_Exercise_
Below are the records; copy exactly the stretch from the line containing "All structures and binding outcomes here" through the line containing "H:Ser33 makes no", both ends included, and nothing else.

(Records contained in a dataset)
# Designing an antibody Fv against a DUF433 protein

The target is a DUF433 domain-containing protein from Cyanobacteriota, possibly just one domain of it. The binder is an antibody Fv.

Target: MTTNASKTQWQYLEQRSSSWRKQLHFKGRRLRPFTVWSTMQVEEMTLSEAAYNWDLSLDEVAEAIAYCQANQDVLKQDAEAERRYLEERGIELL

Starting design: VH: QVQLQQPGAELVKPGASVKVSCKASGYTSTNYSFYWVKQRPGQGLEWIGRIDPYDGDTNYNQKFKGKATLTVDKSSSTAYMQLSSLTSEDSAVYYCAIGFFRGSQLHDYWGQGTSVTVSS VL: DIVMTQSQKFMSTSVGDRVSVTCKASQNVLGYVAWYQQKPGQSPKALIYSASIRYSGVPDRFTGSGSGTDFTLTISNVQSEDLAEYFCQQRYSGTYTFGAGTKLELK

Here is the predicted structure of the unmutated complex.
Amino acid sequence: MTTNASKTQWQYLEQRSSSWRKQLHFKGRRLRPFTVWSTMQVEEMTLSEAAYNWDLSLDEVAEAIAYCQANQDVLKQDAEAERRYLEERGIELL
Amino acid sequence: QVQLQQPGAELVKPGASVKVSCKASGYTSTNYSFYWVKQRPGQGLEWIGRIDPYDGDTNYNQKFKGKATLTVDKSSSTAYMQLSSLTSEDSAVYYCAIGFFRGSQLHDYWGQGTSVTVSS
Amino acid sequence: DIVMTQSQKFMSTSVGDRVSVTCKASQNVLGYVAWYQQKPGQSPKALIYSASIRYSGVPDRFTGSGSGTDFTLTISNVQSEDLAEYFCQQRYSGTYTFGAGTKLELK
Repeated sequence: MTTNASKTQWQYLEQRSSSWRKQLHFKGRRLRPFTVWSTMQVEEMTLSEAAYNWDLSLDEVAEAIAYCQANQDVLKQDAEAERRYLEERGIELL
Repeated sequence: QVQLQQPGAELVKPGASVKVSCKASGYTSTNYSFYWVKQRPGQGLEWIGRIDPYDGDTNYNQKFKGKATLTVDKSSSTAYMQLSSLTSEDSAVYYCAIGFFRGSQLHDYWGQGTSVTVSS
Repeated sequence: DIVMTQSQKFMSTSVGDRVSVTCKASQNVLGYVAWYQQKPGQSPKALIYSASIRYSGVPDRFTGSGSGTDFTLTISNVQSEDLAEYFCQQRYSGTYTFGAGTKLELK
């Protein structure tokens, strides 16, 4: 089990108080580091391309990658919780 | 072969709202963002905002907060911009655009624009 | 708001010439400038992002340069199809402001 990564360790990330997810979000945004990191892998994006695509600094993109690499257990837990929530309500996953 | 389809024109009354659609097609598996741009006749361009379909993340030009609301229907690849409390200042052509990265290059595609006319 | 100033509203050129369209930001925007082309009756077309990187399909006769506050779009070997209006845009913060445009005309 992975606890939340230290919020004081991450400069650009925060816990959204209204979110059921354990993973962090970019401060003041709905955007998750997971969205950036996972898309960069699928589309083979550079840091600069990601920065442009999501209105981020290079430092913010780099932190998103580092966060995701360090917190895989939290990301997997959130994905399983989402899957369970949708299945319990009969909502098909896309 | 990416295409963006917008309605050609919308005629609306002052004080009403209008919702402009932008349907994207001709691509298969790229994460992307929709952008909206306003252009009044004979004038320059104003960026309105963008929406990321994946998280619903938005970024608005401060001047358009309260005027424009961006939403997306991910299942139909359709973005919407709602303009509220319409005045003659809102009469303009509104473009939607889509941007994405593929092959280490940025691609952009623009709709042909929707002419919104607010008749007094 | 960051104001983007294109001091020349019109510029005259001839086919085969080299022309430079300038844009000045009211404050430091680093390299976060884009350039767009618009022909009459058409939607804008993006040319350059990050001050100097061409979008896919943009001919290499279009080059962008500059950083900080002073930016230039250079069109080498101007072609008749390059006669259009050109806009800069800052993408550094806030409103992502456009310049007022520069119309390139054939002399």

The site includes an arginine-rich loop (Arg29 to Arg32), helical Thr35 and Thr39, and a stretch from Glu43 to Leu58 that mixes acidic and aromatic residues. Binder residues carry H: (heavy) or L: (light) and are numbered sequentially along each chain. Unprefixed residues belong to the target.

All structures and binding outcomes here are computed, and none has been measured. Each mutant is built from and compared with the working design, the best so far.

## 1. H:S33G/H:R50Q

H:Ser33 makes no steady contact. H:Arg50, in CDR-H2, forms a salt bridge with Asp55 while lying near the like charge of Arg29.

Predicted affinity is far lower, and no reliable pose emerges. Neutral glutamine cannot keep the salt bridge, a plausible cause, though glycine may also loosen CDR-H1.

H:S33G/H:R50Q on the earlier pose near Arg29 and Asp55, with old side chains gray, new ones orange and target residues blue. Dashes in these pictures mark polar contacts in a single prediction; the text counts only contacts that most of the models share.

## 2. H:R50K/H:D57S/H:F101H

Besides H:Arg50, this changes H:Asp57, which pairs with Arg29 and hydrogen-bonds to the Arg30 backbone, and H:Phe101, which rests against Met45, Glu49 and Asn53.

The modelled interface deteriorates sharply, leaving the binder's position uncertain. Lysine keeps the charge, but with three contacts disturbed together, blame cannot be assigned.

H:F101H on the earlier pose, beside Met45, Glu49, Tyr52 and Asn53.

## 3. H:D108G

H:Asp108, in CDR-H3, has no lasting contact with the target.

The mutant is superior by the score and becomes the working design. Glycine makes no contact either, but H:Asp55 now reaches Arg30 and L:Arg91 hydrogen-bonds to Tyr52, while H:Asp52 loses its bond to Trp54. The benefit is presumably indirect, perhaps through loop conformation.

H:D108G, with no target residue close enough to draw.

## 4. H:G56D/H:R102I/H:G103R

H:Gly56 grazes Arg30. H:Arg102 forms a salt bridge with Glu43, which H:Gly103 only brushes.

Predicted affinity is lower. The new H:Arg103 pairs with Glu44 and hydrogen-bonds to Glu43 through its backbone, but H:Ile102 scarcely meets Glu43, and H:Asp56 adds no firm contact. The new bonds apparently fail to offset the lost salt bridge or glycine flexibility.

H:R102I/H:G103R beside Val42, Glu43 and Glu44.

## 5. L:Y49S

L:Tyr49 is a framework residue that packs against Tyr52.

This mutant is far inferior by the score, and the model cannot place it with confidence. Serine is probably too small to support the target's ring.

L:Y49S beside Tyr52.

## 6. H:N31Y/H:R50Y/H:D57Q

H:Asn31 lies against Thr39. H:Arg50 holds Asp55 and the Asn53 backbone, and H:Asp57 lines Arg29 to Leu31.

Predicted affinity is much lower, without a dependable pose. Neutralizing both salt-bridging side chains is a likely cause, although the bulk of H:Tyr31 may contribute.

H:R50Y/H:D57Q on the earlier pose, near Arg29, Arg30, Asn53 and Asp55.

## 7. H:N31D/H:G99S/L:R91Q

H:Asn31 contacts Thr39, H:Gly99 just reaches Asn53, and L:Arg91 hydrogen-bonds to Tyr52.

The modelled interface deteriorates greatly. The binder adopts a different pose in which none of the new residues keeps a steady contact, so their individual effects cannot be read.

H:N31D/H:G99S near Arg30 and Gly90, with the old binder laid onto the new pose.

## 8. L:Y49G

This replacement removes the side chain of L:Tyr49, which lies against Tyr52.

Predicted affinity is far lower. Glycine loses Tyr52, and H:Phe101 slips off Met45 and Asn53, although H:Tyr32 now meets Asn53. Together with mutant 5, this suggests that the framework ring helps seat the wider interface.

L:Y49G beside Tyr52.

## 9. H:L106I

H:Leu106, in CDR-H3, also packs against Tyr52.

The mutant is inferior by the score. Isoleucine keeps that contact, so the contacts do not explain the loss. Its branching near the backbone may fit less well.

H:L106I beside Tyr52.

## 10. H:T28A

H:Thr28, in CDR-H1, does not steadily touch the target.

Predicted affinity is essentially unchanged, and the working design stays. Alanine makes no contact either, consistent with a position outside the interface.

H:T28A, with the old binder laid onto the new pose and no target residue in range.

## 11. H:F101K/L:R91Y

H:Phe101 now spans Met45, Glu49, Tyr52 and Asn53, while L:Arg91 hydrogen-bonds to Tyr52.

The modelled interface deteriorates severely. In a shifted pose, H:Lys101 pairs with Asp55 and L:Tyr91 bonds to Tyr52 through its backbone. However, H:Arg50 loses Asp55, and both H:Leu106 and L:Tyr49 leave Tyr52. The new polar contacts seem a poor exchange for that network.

...

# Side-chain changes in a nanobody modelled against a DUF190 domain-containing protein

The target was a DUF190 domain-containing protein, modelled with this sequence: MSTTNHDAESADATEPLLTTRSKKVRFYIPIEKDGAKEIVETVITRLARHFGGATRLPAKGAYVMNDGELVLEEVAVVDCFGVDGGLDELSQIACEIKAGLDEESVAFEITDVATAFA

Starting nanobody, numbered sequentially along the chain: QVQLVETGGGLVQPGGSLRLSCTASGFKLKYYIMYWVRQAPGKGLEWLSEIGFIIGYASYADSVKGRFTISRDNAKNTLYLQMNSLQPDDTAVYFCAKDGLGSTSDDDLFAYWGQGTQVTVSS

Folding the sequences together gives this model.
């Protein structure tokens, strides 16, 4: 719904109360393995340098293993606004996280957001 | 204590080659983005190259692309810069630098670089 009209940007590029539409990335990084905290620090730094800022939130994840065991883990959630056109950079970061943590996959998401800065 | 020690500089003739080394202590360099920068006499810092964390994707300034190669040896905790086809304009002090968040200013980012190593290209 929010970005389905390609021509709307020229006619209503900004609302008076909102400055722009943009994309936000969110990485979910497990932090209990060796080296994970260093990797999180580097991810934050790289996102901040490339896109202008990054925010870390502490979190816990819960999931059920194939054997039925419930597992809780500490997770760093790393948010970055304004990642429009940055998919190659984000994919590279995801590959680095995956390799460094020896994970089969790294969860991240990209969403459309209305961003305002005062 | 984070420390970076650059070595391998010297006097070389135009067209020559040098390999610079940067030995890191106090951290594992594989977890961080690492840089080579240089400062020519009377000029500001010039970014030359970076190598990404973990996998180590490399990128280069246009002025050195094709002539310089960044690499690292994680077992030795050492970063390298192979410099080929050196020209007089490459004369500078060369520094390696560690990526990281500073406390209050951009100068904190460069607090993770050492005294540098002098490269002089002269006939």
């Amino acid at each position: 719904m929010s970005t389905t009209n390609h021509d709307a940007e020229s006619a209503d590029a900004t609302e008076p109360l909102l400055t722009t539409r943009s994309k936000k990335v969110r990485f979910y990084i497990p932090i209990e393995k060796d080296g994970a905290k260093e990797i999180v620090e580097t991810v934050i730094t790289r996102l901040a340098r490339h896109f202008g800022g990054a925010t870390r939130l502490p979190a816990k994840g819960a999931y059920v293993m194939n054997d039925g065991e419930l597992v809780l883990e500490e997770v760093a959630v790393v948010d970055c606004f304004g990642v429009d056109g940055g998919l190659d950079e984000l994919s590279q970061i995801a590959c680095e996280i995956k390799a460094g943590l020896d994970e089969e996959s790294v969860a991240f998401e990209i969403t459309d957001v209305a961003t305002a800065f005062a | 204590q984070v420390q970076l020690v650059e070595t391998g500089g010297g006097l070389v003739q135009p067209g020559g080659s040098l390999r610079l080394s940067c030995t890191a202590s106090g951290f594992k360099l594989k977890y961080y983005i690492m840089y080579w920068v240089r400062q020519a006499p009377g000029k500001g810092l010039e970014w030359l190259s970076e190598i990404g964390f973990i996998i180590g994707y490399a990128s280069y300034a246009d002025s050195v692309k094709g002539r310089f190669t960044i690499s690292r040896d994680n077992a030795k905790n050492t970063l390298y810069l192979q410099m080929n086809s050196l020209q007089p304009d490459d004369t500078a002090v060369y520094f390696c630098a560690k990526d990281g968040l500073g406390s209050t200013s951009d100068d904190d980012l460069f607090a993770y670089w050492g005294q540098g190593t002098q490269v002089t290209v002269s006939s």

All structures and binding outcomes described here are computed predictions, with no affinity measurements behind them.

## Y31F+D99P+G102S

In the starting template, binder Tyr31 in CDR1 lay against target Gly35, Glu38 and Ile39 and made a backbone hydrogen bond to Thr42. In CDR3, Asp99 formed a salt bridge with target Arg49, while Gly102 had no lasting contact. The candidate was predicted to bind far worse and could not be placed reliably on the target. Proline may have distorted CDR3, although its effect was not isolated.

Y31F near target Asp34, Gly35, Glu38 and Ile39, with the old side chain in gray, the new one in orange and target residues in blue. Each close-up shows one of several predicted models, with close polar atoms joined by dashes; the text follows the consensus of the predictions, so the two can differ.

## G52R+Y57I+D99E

---

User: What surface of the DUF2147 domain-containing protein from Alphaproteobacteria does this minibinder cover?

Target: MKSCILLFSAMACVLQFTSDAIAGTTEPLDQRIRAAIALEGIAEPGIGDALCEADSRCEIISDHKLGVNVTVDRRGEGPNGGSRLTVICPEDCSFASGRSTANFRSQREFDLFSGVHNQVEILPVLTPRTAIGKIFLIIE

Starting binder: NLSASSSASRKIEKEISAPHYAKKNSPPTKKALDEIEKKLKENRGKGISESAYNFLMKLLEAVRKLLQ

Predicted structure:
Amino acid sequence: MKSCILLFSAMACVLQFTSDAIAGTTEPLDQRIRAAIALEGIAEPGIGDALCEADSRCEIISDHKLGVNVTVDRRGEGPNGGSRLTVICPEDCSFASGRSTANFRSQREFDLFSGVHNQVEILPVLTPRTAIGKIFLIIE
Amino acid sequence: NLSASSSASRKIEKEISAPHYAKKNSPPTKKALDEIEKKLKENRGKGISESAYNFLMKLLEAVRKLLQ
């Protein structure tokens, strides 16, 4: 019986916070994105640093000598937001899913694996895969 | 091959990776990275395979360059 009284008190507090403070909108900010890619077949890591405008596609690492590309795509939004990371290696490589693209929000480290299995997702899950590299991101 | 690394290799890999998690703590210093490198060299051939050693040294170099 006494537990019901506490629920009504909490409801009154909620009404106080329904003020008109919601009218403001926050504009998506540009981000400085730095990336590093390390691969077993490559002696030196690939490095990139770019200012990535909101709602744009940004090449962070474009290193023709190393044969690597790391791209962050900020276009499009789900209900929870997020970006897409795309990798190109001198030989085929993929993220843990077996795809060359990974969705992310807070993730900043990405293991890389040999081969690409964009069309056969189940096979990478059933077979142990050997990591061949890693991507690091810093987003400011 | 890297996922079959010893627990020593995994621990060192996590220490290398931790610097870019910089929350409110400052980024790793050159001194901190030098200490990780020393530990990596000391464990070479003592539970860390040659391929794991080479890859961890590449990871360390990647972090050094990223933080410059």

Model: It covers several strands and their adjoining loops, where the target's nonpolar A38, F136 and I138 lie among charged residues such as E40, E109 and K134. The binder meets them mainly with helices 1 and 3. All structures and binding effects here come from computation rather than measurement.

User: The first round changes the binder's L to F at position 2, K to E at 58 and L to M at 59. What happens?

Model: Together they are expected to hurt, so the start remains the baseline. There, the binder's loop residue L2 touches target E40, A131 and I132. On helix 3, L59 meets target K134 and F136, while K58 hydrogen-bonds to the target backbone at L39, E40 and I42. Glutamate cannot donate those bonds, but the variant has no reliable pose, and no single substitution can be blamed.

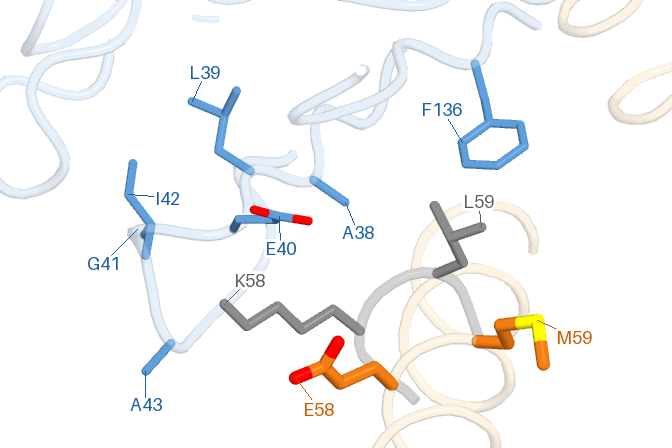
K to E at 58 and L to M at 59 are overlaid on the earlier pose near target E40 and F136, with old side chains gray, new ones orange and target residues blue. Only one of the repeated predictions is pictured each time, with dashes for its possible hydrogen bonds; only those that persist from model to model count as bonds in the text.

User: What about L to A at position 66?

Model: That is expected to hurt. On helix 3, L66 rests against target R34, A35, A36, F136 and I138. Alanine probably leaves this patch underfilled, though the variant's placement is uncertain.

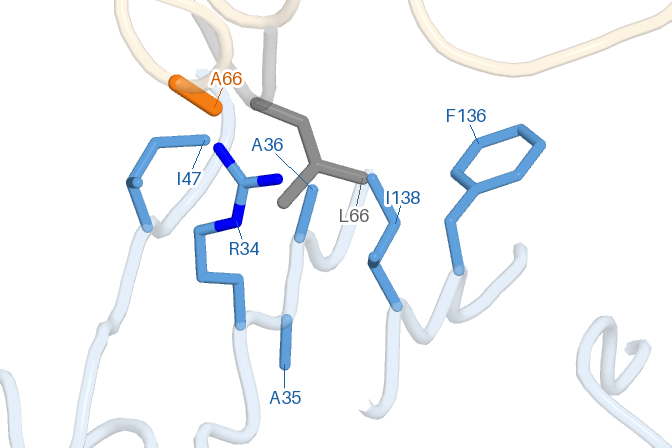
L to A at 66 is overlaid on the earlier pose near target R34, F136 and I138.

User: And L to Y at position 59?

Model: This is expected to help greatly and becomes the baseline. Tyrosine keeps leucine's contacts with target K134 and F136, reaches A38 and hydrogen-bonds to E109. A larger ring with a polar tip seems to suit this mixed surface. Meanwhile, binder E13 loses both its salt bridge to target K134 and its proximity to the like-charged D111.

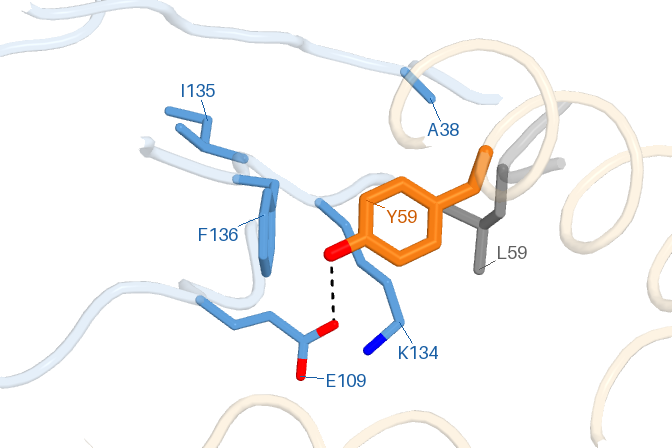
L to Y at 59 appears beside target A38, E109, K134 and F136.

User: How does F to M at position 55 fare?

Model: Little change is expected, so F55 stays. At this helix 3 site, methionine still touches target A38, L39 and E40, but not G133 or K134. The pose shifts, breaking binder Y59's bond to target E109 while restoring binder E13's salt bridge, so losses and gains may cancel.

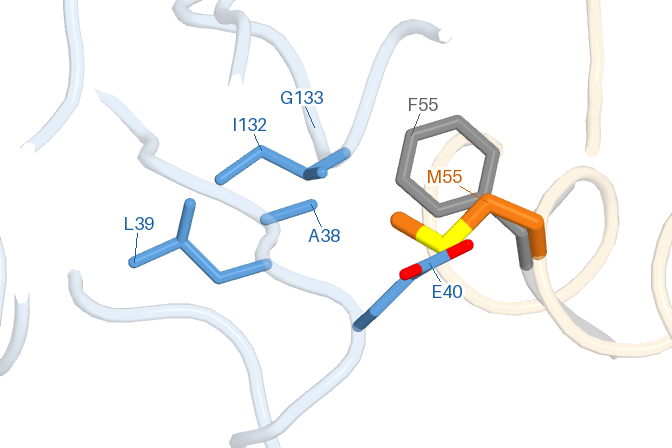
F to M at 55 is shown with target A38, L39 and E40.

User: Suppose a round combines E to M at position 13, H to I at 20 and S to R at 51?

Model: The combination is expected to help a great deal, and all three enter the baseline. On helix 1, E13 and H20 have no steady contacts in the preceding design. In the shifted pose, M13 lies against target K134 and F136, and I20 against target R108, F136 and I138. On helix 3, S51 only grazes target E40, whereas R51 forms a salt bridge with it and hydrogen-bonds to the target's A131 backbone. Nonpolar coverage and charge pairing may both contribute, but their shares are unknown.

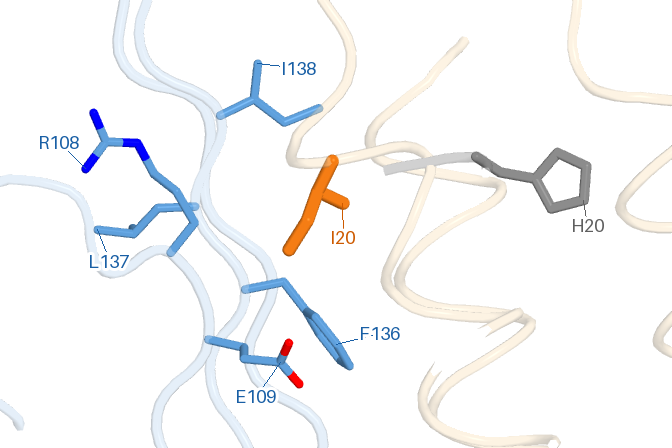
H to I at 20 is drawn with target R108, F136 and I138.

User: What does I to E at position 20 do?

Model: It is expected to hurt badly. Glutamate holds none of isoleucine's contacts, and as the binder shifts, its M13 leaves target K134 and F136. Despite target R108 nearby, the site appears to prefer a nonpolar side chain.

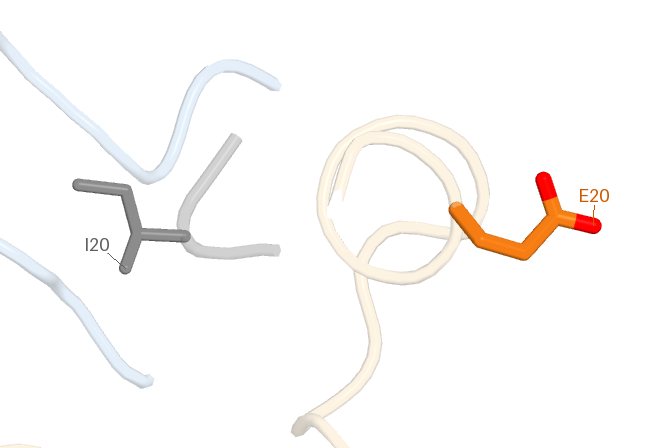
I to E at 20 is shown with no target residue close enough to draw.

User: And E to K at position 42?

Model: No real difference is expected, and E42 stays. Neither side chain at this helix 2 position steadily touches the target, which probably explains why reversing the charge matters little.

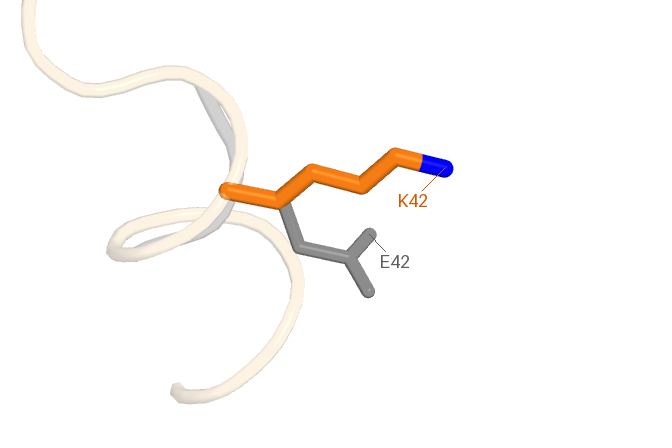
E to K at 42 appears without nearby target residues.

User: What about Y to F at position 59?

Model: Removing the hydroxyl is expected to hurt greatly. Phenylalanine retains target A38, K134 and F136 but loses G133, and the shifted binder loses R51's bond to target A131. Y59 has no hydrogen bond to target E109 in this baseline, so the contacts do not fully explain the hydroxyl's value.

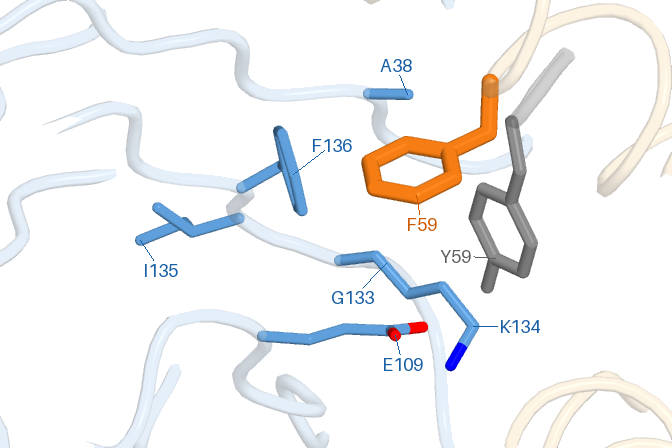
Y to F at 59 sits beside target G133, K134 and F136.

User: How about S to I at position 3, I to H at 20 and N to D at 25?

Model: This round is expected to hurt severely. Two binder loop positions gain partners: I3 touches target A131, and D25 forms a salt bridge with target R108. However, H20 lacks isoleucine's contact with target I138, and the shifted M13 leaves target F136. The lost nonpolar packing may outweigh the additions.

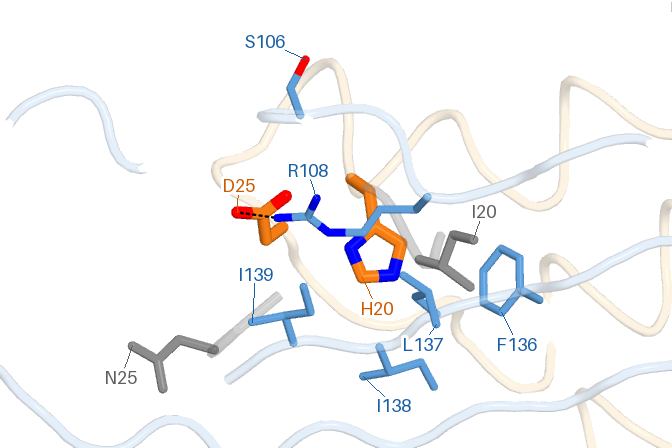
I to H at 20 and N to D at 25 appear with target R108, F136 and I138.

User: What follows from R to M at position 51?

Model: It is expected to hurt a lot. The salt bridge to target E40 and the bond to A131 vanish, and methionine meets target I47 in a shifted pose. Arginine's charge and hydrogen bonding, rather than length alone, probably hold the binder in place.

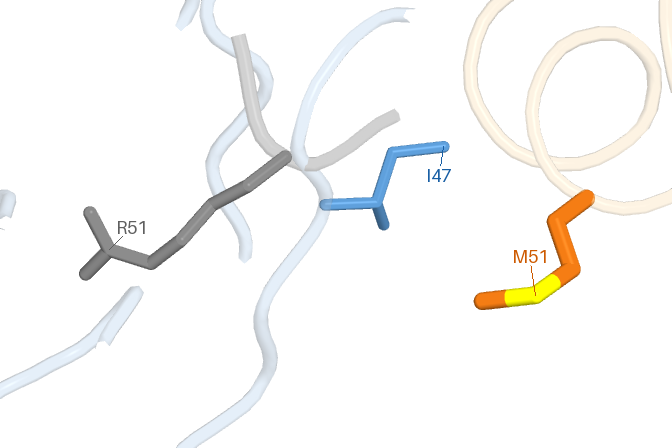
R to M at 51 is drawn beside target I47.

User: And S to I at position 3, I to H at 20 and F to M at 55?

_Response_
All structures and binding outcomes here are computed, and none has been measured. Each mutant is built from and compared with the working design, the best so far.

## 1. H:S33G/H:R50Q

H:Ser33 makes no steady contact. H:Arg50, in CDR-H2, forms a salt bridge with Asp55 while lying near the like charge of Arg29.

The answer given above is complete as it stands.